• [What to do]:
Your job is to print, exactly, the lines in the data below from the line with "L101->K laid onto" through the line with "Engineer: Is binding", both included, and to omit any picture.

• [Dataset]:
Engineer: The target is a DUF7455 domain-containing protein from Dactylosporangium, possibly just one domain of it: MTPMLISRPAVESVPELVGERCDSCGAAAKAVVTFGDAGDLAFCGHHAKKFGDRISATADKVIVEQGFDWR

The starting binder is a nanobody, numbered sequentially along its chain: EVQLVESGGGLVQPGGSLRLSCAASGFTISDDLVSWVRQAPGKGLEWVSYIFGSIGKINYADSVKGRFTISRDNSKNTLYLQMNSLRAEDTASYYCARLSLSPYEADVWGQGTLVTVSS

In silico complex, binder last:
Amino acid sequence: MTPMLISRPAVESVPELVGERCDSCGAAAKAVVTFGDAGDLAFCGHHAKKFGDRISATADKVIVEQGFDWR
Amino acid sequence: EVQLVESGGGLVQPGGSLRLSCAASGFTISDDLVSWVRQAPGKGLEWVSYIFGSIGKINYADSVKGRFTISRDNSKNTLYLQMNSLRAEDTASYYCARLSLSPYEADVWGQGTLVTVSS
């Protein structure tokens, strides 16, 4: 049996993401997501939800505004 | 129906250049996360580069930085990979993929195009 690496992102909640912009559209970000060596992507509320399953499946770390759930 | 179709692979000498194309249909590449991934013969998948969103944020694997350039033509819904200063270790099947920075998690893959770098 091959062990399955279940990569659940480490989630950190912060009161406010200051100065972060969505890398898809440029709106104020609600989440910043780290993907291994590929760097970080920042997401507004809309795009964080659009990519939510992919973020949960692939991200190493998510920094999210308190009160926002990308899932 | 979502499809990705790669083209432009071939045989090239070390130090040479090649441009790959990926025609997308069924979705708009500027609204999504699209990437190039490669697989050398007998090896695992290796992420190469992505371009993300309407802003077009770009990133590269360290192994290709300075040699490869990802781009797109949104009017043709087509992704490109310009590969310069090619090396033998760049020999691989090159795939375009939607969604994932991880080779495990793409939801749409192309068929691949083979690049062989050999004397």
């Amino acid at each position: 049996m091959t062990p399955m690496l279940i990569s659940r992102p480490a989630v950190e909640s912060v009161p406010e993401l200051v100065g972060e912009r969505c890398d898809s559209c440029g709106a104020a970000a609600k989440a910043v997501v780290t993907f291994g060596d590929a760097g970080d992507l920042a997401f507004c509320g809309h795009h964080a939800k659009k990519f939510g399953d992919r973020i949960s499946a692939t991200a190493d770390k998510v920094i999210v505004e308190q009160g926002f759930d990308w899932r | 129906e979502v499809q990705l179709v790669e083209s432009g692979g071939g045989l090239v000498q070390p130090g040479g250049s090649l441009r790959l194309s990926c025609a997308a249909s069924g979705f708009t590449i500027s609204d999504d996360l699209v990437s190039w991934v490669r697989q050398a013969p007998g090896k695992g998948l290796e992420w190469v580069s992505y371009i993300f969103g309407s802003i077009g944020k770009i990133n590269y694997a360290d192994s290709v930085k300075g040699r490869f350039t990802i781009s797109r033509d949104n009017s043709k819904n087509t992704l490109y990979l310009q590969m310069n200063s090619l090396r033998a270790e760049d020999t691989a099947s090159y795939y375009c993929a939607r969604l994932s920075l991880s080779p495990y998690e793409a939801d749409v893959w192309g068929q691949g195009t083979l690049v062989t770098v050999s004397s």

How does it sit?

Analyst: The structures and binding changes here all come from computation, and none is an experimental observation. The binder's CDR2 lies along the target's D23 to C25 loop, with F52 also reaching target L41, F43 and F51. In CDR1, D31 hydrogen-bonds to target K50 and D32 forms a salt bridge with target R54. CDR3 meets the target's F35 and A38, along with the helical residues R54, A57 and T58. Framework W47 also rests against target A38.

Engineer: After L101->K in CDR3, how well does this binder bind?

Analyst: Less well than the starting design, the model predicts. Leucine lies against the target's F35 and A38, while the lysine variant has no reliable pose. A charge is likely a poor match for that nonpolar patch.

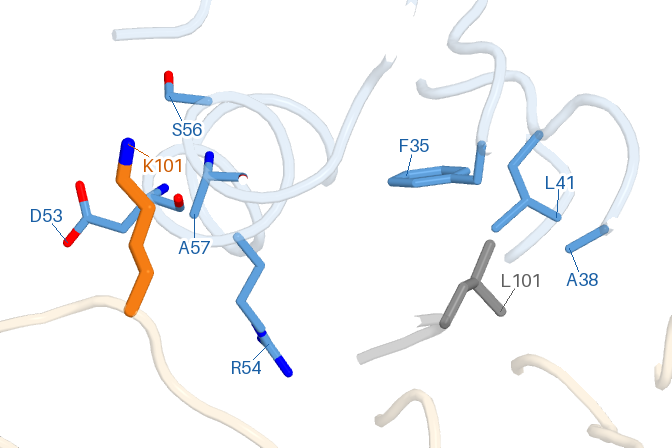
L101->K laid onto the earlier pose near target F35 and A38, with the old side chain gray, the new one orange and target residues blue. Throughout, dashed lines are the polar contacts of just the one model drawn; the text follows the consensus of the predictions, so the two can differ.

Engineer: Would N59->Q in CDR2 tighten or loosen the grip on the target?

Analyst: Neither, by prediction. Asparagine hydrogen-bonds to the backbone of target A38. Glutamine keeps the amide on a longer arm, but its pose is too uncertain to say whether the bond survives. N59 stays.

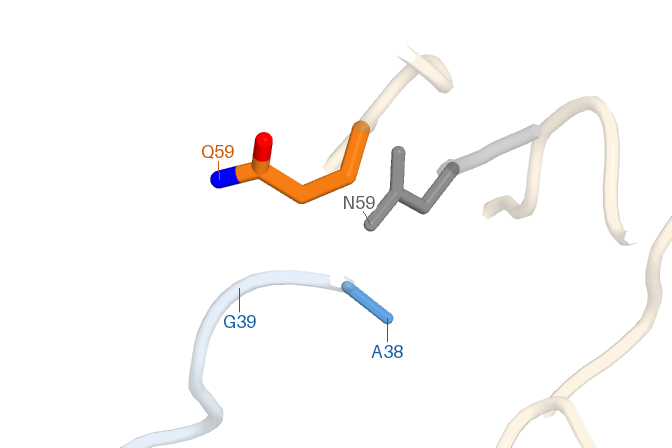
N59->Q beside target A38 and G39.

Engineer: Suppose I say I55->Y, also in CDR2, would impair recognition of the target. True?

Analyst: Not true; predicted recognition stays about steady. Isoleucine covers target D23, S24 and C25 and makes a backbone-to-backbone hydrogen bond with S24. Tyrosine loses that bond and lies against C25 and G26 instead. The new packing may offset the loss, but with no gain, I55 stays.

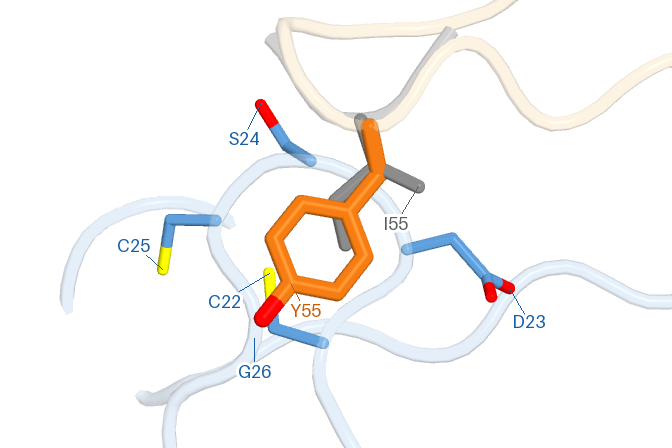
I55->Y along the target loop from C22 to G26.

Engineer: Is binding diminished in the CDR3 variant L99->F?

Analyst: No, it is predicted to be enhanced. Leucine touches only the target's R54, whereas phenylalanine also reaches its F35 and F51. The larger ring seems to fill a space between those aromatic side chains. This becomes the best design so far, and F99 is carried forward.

• [The answer]:
L101->K laid onto the earlier pose near target F35 and A38, with the old side chain gray, the new one orange and target residues blue. Throughout, dashed lines are the polar contacts of just the one model drawn; the text follows the consensus of the predictions, so the two can differ.

Engineer: Would N59->Q in CDR2 tighten or loosen the grip on the target?

Analyst: Neither, by prediction. Asparagine hydrogen-bonds to the backbone of target A38. Glutamine keeps the amide on a longer arm, but its pose is too uncertain to say whether the bond survives. N59 stays.

N59->Q beside target A38 and G39.

Engineer: Suppose I say I55->Y, also in CDR2, would impair recognition of the target. True?

Analyst: Not true; predicted recognition stays about steady. Isoleucine covers target D23, S24 and C25 and makes a backbone-to-backbone hydrogen bond with S24. Tyrosine loses that bond and lies against C25 and G26 instead. The new packing may offset the loss, but with no gain, I55 stays.

I55->Y along the target loop from C22 to G26.

Engineer: Is binding diminished in the CDR3 variant L99->F?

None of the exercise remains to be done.